As we honor these amazing women, we need to also recognize one of the most important challenges facing new and expecting mothers — access to health care — and the people and programs working to address these challenges.
In an average week in Florida, 4,599 babies are born — 633 are born preterm, and 399 are born with a low birthweight (less than 5½ pounds).
Babies born prematurely often spend their first weeks or even months in the neonatal intensive care unit (NICU) and face potential lifelong challenges, such as learning disabilities, chronic lung disease and vision and hearing problems. The average medical costs for a preterm baby are more than 10 times higher than those of a healthy fullterm baby.
Prenatal care is one of the most significant ways a woman can lower her risk of giving birth to a baby who is born preterm or with a low birthweight.
Research shows women who receive prenatal care services beginning in their first trimester have significantly better birth outcomes, and this care is critical for early identification of potential medical issues and other risk factors for infants.
Florida’s Healthy Start Coalitions have provided counseling, education, risk-reduction and case management services since 1991, when the state Legislature saw the need to promote healthy child development and address Florida’s prematurity and infant mortality rates.
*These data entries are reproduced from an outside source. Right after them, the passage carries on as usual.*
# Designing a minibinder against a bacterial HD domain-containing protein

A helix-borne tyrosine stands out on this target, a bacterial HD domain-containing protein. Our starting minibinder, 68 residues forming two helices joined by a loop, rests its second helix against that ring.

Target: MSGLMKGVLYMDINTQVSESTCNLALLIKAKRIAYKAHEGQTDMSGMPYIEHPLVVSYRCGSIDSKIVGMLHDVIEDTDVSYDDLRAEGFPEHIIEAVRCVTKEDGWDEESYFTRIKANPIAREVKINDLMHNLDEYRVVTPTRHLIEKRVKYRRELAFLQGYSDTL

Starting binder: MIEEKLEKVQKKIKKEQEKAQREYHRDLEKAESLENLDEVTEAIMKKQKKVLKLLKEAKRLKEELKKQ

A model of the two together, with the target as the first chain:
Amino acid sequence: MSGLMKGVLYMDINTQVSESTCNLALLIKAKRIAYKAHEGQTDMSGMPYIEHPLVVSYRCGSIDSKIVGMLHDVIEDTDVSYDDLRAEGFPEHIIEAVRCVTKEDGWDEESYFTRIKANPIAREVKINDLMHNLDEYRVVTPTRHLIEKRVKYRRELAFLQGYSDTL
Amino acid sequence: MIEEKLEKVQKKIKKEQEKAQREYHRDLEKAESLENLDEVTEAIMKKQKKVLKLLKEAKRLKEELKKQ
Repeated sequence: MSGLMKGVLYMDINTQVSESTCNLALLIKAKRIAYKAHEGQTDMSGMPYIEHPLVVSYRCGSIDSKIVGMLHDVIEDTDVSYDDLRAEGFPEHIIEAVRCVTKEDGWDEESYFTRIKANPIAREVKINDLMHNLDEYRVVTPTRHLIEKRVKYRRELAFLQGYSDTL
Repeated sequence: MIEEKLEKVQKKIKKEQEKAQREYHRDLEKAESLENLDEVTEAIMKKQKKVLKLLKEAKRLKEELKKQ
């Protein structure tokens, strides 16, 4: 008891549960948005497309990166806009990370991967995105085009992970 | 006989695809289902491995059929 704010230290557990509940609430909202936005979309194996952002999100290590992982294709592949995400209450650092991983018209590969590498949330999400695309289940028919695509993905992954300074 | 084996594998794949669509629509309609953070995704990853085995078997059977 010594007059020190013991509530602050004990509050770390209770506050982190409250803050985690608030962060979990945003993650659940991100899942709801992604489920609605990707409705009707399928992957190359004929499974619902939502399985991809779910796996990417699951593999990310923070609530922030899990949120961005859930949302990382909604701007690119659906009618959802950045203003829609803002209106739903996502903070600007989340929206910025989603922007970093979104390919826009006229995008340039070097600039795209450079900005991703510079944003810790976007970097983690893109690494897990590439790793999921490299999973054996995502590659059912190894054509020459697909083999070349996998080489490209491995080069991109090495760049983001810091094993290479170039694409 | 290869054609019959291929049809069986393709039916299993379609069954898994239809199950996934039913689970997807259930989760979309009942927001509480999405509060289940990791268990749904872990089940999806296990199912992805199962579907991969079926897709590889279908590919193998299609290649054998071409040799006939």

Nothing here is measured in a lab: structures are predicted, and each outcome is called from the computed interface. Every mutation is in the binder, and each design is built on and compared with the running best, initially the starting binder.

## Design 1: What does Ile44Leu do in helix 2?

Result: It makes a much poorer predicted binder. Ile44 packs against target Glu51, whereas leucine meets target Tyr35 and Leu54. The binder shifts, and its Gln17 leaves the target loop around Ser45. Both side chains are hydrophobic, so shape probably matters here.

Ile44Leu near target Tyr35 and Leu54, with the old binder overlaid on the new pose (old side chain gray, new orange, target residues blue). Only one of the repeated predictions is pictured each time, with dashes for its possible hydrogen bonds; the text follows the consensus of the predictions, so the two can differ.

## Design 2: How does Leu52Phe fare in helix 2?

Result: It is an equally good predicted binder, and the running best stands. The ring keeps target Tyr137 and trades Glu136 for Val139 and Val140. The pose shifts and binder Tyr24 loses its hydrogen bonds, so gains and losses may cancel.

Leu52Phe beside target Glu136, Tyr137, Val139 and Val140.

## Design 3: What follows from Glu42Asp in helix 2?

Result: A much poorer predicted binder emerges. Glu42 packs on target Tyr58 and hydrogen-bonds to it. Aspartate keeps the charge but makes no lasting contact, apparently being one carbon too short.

Last year, Healthy Start Coalitions served 210,237 women and infants in Healthy Start and 236,166 women in MomCare. Services provided by Healthy Start include prenatal and infant risk screening, care coordination, mental health and substance abuse counseling, childbirth and parent education. The coalitions also provide resources such as prenatal care kits, cribs, diapers and much more.
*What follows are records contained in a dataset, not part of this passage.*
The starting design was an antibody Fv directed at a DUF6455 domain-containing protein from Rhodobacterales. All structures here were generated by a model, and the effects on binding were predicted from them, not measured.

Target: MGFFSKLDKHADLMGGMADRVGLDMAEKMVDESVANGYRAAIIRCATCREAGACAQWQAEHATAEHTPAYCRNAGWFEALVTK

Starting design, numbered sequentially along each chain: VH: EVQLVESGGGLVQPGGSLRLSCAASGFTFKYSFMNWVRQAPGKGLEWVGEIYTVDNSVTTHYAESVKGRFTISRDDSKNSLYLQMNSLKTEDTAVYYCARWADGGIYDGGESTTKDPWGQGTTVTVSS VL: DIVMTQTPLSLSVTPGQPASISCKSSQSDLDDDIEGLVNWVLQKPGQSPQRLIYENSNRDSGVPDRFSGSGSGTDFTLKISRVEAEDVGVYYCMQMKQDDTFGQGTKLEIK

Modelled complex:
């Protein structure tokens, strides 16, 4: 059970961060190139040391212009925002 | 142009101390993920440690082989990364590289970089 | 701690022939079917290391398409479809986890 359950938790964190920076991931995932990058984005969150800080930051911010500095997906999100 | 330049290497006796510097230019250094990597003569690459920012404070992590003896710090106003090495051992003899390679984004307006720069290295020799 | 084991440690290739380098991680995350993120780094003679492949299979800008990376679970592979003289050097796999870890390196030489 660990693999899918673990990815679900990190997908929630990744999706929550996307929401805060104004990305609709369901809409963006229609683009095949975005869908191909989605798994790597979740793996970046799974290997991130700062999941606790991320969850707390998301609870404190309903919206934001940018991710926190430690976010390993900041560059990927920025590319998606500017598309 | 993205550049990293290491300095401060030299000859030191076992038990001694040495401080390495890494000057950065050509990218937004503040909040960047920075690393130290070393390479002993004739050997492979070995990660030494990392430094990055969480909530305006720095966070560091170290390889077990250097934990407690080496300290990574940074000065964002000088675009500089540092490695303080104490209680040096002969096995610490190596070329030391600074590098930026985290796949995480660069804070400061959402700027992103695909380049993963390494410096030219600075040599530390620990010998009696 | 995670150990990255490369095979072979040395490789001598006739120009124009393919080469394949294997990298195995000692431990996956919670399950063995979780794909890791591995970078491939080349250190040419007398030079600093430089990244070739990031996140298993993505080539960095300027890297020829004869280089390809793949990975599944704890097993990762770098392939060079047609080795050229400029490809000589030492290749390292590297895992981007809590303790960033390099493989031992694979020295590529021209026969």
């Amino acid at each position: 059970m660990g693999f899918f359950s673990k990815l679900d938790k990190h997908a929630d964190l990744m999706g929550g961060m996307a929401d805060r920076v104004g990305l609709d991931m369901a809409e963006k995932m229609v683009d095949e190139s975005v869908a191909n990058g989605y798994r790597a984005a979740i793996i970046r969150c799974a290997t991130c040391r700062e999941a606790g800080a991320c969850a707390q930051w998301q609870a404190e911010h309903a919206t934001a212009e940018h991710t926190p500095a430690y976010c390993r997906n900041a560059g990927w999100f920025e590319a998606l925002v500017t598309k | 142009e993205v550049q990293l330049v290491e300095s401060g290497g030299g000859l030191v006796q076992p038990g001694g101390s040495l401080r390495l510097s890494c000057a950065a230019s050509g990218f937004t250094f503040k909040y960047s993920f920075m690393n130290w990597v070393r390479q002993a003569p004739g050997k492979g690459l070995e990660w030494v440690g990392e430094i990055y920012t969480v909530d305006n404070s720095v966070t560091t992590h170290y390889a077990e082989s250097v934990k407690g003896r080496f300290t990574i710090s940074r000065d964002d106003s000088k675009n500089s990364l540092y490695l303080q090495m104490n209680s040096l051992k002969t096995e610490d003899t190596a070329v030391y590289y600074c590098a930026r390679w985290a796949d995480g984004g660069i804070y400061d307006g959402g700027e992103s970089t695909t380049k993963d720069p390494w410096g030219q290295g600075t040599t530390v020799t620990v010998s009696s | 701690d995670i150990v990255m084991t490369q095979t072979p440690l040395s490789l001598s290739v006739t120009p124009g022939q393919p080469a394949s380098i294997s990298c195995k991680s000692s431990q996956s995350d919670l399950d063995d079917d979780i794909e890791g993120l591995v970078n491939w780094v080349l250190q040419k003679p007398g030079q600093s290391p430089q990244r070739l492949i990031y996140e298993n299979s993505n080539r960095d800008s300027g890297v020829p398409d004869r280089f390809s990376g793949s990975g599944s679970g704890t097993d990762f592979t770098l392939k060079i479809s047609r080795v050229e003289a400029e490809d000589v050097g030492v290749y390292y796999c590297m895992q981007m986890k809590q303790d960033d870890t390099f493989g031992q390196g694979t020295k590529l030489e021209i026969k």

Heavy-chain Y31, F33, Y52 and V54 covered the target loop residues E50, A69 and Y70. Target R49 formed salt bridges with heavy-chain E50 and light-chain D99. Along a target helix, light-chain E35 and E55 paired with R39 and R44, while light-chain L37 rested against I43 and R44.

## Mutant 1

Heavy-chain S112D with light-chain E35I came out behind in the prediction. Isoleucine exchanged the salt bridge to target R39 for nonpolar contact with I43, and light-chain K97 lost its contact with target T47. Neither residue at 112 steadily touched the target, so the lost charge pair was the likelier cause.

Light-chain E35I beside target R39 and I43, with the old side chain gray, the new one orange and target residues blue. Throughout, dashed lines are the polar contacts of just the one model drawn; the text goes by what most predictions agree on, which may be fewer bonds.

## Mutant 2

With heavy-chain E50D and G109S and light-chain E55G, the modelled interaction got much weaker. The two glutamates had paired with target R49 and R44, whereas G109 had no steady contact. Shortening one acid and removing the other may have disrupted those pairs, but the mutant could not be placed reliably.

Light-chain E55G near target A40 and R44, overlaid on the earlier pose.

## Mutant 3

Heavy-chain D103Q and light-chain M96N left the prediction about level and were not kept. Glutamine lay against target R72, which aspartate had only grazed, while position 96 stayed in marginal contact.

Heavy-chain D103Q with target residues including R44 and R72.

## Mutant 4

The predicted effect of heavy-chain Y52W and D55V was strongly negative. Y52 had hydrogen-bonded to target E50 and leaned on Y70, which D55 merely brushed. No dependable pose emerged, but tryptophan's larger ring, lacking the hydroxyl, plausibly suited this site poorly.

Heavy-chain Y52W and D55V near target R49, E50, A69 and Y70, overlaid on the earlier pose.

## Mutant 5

This year, Florida legislators and Gov. Rick Scott funded Healthy Start Coalitions again, and partial funding of $3.2 million from last year’s budget cut was also restored.
This allowed the state’s 32 Healthy Start Coalitions to provide care to an additional 22,600 women and infants.
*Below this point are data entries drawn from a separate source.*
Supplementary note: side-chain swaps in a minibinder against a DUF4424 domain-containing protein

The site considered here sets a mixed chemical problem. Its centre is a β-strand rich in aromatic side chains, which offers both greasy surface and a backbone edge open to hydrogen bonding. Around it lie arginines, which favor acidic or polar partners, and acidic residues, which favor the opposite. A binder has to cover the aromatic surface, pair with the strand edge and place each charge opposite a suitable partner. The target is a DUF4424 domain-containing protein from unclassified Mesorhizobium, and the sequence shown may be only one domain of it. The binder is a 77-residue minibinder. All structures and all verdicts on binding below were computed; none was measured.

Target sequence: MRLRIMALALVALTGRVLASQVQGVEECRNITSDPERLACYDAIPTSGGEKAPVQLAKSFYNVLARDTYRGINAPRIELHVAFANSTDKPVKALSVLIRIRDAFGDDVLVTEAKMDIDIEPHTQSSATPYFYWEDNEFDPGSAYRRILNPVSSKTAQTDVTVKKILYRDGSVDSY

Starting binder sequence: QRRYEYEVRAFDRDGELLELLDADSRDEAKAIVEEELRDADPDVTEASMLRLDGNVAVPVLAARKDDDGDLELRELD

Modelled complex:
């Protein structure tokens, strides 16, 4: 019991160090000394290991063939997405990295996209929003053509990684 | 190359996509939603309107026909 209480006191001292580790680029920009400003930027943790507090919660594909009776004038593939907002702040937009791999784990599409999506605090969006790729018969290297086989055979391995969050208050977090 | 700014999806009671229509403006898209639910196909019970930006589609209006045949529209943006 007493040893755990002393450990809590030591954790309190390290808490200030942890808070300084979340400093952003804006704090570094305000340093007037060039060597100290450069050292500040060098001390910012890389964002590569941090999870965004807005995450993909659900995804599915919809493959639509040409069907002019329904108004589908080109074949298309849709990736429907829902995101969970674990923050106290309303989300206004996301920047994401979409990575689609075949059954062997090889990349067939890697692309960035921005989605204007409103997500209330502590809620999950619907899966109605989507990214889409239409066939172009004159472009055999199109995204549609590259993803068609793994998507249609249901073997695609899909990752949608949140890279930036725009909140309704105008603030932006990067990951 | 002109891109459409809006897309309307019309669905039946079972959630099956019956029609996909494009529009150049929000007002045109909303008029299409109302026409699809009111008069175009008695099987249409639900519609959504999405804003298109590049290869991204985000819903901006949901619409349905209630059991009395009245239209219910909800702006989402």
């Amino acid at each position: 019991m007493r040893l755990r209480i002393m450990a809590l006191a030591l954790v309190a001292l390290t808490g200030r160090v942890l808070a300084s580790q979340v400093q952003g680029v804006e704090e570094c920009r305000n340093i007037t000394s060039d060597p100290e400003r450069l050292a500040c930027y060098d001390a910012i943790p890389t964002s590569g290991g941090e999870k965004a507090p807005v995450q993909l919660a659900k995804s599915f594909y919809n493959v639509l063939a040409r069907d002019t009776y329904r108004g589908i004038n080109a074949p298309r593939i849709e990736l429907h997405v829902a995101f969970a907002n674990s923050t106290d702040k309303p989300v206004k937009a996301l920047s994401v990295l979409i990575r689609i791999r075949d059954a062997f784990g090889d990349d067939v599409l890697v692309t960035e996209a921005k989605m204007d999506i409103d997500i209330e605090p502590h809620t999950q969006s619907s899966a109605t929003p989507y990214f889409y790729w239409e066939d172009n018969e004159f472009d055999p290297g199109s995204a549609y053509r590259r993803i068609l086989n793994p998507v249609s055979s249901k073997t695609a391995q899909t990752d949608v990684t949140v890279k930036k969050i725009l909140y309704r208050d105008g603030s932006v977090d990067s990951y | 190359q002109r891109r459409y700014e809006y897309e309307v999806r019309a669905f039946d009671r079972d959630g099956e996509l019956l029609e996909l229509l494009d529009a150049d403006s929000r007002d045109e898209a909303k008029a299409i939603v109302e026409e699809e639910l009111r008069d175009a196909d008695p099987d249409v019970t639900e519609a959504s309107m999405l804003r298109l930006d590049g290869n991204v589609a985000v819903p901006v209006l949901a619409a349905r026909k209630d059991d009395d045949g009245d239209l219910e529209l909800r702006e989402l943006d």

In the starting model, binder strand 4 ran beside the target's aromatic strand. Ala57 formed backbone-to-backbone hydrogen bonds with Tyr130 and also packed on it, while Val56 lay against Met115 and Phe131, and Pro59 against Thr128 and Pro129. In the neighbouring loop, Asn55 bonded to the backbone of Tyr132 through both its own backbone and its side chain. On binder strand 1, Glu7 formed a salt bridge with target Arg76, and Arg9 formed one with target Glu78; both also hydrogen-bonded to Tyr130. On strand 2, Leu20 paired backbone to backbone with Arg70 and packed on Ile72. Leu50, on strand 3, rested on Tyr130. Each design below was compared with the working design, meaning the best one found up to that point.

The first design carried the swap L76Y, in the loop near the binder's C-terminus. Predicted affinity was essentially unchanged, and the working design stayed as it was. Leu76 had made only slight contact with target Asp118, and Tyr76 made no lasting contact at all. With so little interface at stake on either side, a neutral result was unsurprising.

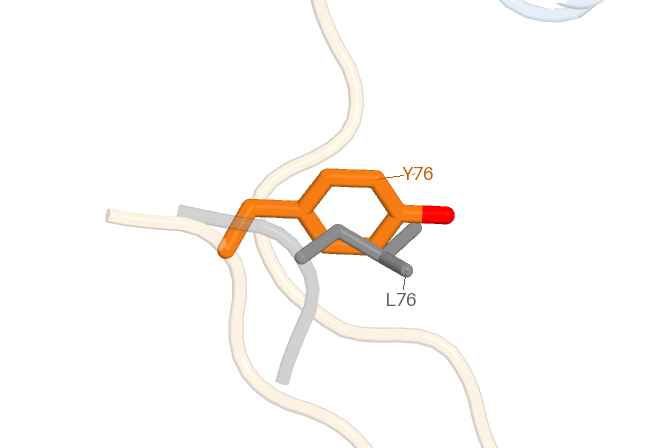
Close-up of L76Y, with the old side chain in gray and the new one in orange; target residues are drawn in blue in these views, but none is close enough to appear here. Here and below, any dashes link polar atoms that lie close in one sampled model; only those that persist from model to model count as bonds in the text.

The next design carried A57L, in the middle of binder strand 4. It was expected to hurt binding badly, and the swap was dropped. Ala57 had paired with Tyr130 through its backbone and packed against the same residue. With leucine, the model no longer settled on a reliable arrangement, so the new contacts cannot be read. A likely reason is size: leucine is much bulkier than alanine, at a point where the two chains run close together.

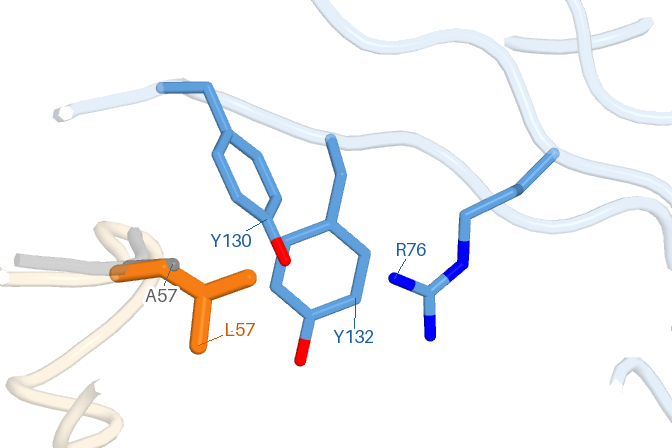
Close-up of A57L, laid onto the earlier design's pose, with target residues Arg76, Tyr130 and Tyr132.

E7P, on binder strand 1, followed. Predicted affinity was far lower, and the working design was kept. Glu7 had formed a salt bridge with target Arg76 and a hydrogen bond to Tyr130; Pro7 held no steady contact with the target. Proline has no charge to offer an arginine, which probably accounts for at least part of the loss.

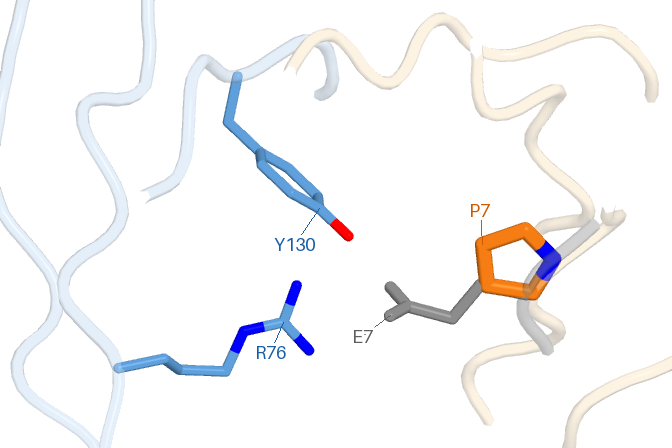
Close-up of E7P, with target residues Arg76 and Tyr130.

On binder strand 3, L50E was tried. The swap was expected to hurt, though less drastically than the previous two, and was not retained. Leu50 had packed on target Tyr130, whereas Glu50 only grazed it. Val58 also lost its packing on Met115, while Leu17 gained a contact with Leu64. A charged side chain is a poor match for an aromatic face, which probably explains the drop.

We applaud our elected officials’ commitment to ensuring that more women have access to the services that will give their babies the best chance at a healthy start.
The Florida Legislature also supported early access to health care by safeguarding Healthy Start’s MomCare services during the upcoming expansion of Medicaid reform. MomCare serves to counsel pregnant women on their medical benefits and provider options, and assists with scheduling prenatal care and obtaining health care coverage for newborn infants and linking them to other services such as transportation and community resources. More than a million women have been served by MomCare since its inception. Healthy Start will continue to help thousands more as those covered by Medicaid are moved to managed care.
We thank the Florida Legislature and Gov. Scott for recognizing the important role that Florida’s Healthy Start Coalitions play in the lives of moms and their babies.
Helping a healthy mom deliver a healthy baby is one of the best Mother’s Day gifts we can give this year.